Super Saver – Except for Shoes, That Is
One person I knew years ago, as an acquaintance, took pride in being a super frugal person. She was otherwise a fun yet somewhat high strung individual, with some intense quirks, but the frugal part seemed pretty reasonable to me if nothing else.
Anyway, she would claim leftover (untouched excess food, of course) food from office meetings, and take it home to eat later. Her claim was that she could spend under $100 on food each month, through her frugal ways.
Additionally, she always seemed to have a good handle on airline miles, and scoring free or low-cost trips – when she truly needed to travel, anyway. She also appeared to be very skilled at using coupons or deals for any type of entertainment or other purchases.
In short, she appeared to be quite driven to save money. And she also stated a goal to retire before turning 40. That sounded impressive.
Then came the random shoe discussion. I had brought up the idea of how I might buy a couple of pairs of shoes per year, tops. She seemed shocked, and wondered aloud how men could get away with that.
Okay, so I get that women have very legitimate needs for more shoes than money. Not trying to be judgmental in anyway, I asked her how many shoes she buys in year. She mentioned that she gets one.
I thought I misheard her, so to clarify I said something like “you mean one per month, right?” Even then, my thinking was “wow, 12 per year seems like a bit much”.
Actually, it wasn’t even one per month. What she really meant was one pair of new shoes per week!

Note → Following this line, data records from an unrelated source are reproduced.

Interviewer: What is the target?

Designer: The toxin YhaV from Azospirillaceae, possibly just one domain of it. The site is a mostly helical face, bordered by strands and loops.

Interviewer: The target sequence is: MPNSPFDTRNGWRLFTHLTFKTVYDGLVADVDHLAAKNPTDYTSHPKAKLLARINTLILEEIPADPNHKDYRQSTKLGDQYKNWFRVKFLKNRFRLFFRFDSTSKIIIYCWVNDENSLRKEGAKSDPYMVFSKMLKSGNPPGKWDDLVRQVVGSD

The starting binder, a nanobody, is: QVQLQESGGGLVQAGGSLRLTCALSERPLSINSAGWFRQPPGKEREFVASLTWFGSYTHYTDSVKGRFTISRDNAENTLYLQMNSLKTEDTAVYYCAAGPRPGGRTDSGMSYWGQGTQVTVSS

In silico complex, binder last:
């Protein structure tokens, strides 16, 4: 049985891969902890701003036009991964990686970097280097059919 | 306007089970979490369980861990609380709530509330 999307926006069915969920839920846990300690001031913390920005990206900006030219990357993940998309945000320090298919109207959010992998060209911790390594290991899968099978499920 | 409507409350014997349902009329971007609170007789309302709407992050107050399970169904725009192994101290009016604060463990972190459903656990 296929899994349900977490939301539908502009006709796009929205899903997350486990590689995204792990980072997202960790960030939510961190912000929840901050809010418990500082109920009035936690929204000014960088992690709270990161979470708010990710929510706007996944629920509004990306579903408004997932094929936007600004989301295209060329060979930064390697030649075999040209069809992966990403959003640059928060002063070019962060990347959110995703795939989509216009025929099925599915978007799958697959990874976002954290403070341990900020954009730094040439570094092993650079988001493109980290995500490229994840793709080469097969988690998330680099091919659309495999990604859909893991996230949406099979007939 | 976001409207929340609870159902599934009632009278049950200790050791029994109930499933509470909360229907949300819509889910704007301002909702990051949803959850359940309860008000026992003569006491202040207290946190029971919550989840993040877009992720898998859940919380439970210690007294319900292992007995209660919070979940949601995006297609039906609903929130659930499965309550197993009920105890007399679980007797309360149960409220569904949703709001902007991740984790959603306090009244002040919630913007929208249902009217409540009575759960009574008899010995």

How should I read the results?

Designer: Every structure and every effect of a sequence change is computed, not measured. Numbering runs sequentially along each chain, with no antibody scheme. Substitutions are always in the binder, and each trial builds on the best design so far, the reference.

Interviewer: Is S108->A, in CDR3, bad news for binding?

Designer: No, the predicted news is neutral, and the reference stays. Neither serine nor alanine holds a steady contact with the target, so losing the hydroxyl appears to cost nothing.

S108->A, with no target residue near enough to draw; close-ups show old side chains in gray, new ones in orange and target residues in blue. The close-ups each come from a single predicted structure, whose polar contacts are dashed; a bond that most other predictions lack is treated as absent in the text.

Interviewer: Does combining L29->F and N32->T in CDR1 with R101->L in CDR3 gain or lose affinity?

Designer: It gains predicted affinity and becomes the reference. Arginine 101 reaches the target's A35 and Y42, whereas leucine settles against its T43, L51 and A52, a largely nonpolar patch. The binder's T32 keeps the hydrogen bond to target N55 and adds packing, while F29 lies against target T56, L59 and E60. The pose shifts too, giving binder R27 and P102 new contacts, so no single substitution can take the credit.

Yes, we’re talking about one pair of shoes per week. As in, 52 for the year, if you take that literally.
The reasoning is that as a single lady, she needed to have that many shoes. I didn’t quite understand it, and don’t like to judge, but I can’t see how anyone with an office job needs over 50 new pairs of shoes per year. It’s not like being in a cube or office will wear out those shoes!

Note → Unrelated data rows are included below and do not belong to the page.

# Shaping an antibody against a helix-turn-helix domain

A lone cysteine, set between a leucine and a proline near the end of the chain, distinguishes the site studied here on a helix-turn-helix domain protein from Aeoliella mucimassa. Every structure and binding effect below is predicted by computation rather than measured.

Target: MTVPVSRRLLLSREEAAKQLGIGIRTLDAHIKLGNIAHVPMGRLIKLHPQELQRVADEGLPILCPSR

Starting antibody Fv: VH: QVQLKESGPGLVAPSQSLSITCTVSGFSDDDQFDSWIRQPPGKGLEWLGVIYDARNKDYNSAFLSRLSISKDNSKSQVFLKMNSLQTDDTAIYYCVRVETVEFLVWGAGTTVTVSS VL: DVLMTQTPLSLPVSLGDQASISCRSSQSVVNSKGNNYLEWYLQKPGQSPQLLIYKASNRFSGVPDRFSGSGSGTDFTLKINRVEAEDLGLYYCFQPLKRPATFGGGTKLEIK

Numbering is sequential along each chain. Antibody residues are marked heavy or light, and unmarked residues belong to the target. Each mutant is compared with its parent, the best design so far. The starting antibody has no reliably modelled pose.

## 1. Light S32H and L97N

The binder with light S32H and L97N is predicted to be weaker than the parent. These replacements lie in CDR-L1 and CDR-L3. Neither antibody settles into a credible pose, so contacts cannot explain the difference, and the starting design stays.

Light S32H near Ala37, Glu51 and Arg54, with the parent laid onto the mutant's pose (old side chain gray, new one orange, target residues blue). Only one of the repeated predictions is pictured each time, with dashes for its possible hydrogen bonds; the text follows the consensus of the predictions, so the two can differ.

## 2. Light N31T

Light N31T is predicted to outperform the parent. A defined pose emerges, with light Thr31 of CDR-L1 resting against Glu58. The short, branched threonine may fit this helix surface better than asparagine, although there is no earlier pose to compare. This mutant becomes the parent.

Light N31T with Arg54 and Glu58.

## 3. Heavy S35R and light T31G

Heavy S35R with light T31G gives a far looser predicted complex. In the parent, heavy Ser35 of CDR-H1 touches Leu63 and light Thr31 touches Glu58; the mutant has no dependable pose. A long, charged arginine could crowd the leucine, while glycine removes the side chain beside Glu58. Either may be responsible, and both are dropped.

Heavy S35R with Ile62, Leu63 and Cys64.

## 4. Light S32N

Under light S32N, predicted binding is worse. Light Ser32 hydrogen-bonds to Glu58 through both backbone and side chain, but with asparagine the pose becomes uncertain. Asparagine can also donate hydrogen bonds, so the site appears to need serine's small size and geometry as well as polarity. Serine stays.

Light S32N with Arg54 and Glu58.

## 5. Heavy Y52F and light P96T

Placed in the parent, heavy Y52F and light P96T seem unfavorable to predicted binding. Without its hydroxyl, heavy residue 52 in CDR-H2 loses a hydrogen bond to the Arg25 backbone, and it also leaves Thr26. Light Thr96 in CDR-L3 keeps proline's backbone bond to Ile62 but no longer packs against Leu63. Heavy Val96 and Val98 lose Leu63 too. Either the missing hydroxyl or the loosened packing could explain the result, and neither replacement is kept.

Think about it – after 4 years, that will mean 200 pairs of shoes purchased. And I’m sure these weren’t cheap shoes either, judging by the way she talked about them.
It all came together at that moment. Rather than truly embracing and succeeding at frugality, she was really just spending far less in one area so she could splurge in another.

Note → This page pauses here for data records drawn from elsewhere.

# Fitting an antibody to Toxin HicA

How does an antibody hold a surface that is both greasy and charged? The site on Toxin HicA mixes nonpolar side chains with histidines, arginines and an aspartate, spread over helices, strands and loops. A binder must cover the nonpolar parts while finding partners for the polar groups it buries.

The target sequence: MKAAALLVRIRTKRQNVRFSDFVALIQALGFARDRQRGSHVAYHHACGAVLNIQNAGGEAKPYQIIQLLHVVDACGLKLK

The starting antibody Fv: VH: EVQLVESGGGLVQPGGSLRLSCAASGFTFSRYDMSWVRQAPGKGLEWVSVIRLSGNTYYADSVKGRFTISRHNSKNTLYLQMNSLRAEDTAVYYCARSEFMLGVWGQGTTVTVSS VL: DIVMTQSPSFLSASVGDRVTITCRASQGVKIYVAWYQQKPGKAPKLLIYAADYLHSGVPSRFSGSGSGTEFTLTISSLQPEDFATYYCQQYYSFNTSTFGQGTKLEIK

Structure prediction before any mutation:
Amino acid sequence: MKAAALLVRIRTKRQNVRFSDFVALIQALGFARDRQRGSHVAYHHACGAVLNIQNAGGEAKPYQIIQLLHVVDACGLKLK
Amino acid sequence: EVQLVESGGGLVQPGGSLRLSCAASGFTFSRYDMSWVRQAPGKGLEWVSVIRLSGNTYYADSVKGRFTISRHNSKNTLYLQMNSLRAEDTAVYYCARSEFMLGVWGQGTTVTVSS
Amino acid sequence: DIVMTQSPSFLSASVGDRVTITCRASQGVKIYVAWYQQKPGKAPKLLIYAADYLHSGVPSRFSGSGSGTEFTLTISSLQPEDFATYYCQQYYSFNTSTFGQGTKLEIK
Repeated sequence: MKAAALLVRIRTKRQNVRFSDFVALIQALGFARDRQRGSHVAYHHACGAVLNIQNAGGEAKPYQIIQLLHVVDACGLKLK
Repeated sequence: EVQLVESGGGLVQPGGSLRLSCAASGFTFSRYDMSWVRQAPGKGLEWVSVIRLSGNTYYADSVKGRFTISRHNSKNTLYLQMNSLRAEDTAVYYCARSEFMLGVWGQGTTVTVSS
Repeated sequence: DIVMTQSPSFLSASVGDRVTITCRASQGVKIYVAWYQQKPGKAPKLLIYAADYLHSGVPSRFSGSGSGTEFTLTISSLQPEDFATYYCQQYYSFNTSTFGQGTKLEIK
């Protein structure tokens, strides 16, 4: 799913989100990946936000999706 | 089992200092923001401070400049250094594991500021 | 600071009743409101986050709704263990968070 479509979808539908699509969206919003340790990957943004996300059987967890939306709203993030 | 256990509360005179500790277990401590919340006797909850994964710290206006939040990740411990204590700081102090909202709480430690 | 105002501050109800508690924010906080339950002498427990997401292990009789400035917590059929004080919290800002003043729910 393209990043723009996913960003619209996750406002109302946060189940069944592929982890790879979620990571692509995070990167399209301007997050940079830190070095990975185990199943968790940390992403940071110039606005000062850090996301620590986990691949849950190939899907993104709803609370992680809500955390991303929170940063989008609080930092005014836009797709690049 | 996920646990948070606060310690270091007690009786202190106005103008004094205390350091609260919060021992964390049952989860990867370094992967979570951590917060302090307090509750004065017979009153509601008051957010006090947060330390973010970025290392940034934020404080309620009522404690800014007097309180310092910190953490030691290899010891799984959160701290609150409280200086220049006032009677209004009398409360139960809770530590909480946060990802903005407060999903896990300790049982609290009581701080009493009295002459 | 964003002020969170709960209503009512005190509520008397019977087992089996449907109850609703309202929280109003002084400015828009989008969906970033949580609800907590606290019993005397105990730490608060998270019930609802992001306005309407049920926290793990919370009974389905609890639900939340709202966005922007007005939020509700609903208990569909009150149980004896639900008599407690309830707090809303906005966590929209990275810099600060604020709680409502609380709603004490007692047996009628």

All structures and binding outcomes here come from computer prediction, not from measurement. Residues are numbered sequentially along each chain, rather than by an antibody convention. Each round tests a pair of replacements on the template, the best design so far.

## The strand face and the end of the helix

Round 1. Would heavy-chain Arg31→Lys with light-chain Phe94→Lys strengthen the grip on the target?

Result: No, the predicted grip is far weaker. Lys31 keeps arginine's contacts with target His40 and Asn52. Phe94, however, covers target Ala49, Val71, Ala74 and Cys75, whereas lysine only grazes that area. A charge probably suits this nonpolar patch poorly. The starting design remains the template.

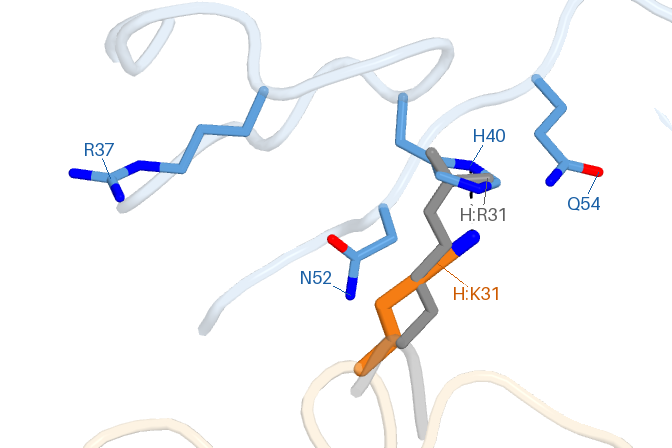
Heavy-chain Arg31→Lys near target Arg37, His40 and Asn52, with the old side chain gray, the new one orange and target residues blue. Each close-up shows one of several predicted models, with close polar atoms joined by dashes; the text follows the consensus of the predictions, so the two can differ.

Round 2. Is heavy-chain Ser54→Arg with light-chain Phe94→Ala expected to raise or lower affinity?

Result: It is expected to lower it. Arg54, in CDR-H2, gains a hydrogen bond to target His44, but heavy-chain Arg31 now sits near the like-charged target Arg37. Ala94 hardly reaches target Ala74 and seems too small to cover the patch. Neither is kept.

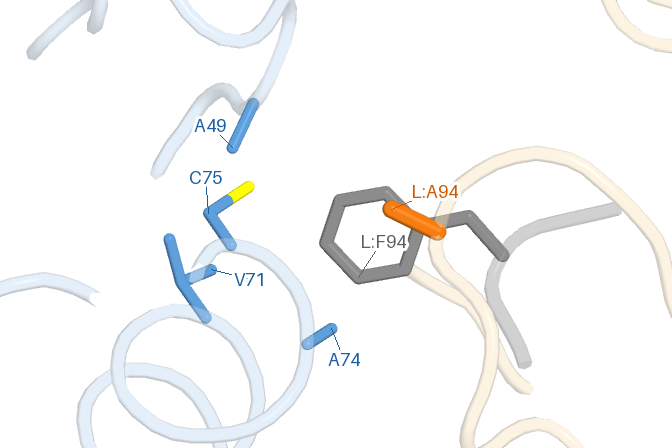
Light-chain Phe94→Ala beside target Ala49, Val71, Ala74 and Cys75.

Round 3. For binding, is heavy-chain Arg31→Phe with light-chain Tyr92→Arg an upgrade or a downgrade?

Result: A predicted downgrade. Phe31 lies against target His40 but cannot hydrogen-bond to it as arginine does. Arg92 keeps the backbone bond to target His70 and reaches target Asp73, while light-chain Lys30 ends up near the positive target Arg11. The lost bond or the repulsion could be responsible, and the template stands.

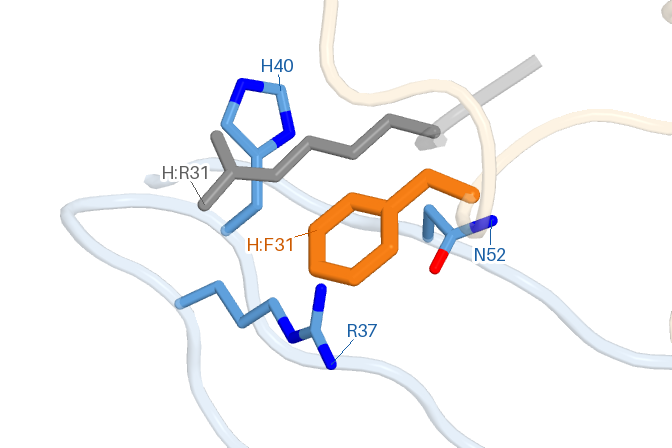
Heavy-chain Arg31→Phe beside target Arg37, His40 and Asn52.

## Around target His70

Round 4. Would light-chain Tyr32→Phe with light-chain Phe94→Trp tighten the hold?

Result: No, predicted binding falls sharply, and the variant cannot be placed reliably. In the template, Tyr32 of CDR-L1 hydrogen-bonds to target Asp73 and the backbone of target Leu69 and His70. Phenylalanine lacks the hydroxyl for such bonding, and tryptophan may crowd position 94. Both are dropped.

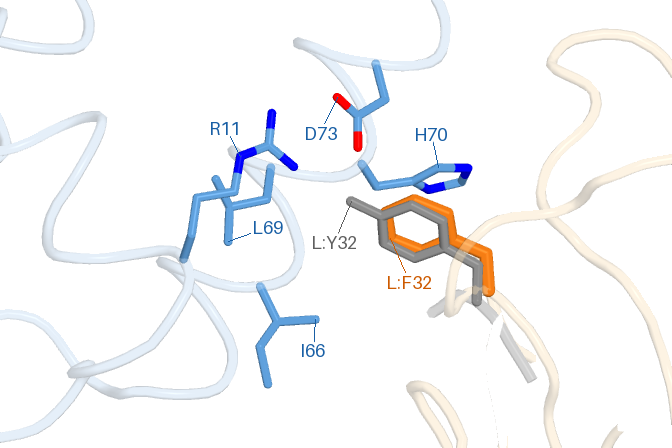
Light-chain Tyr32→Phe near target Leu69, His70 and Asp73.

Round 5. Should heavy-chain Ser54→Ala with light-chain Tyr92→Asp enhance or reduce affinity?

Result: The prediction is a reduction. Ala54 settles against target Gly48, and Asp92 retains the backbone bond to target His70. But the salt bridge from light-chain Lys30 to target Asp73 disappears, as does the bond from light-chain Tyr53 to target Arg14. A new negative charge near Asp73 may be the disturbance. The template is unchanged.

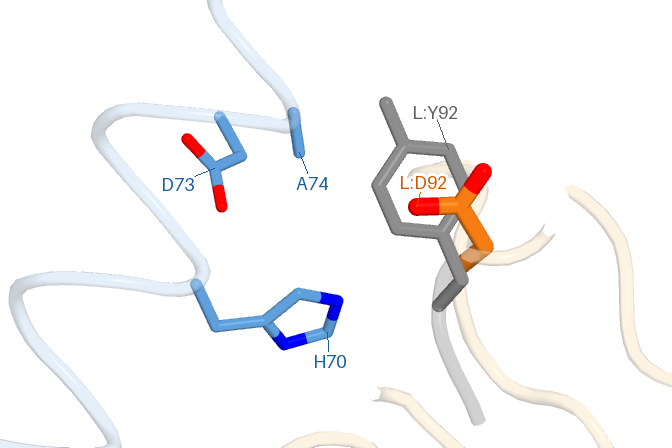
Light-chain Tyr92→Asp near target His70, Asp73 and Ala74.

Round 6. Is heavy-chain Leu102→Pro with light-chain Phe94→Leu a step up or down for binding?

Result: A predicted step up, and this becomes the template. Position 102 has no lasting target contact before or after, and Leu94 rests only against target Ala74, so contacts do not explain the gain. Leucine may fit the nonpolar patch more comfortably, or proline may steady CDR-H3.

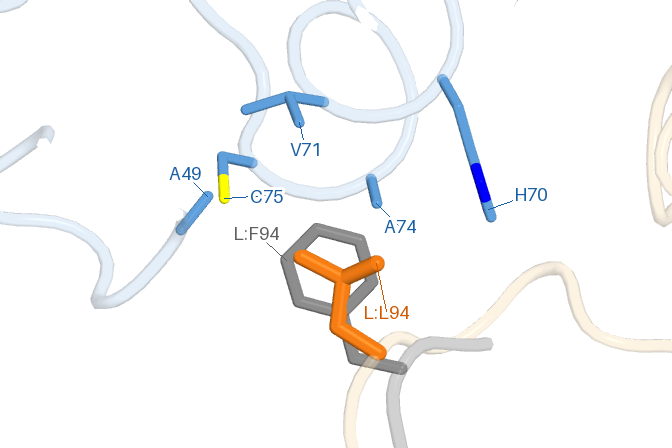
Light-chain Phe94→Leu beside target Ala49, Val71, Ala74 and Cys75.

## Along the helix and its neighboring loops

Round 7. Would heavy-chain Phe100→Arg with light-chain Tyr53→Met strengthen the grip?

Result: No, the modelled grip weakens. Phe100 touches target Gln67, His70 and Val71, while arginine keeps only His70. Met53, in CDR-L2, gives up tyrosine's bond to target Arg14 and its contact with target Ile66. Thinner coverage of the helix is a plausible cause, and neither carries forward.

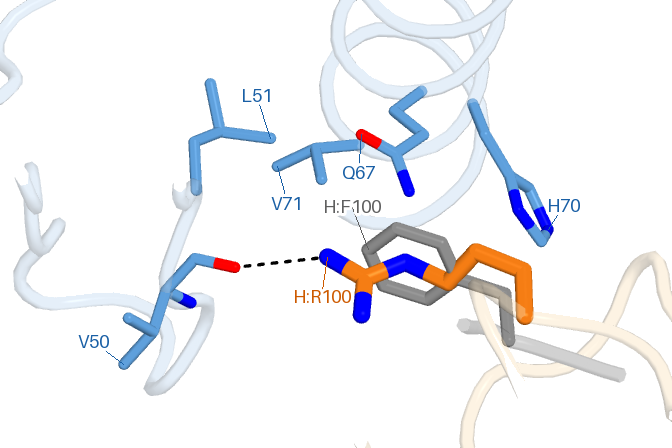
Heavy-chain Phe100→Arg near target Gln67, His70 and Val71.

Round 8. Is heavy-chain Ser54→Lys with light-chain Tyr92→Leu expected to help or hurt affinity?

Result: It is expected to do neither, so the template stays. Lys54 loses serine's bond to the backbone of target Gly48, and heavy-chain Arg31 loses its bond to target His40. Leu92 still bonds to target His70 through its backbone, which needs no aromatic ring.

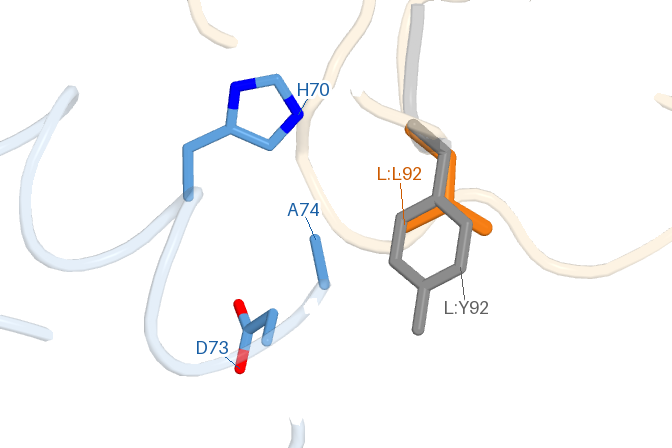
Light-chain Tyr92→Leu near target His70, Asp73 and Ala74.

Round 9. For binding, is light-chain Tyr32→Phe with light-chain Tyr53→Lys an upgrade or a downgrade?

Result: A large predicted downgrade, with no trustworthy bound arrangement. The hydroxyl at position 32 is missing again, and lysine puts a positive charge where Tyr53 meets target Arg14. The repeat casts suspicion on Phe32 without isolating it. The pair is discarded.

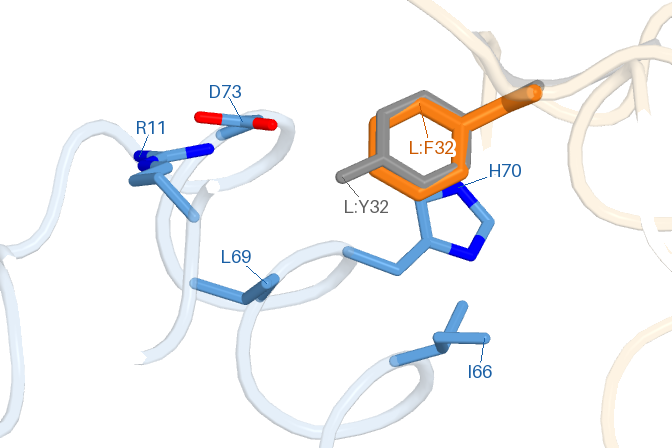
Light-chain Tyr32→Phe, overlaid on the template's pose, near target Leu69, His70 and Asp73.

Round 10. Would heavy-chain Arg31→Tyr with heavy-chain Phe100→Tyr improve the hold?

What Do You Do With Such People?
My first instinct is to go into personal finance mode, and tell them why they’re making mistakes. Not just tell, but I want to emphatically plead with them to take a very different approach and actually do what they know to be the smarter thing to do. Because, frankly, I know that they’re smart enough to see it but have clearly just gotten into some bad habits.
Do you know what I actually say, though?
Nothing. Or, at least next to nothing.
I keep my mouth shut, because I don’t want to overstep my bounds and lecture anyone. Not many people would like that. So I just listen quietly, and perhaps joke for a moment, and leave it alone. Maybe my brief teasing makes the point enough without making things uncomfortable. Then the subject is changed.
That being said, I hope they find this blog (or other personal finance blogs) and read about actually following through on good money decisions!
My Questions for You
Have you heard anyone say one thing, but do another when it comes to money?
How do you handle these situations? Do you point anything out to them, or do you stay quiet?
Are there any times when you’re financially inconsistent?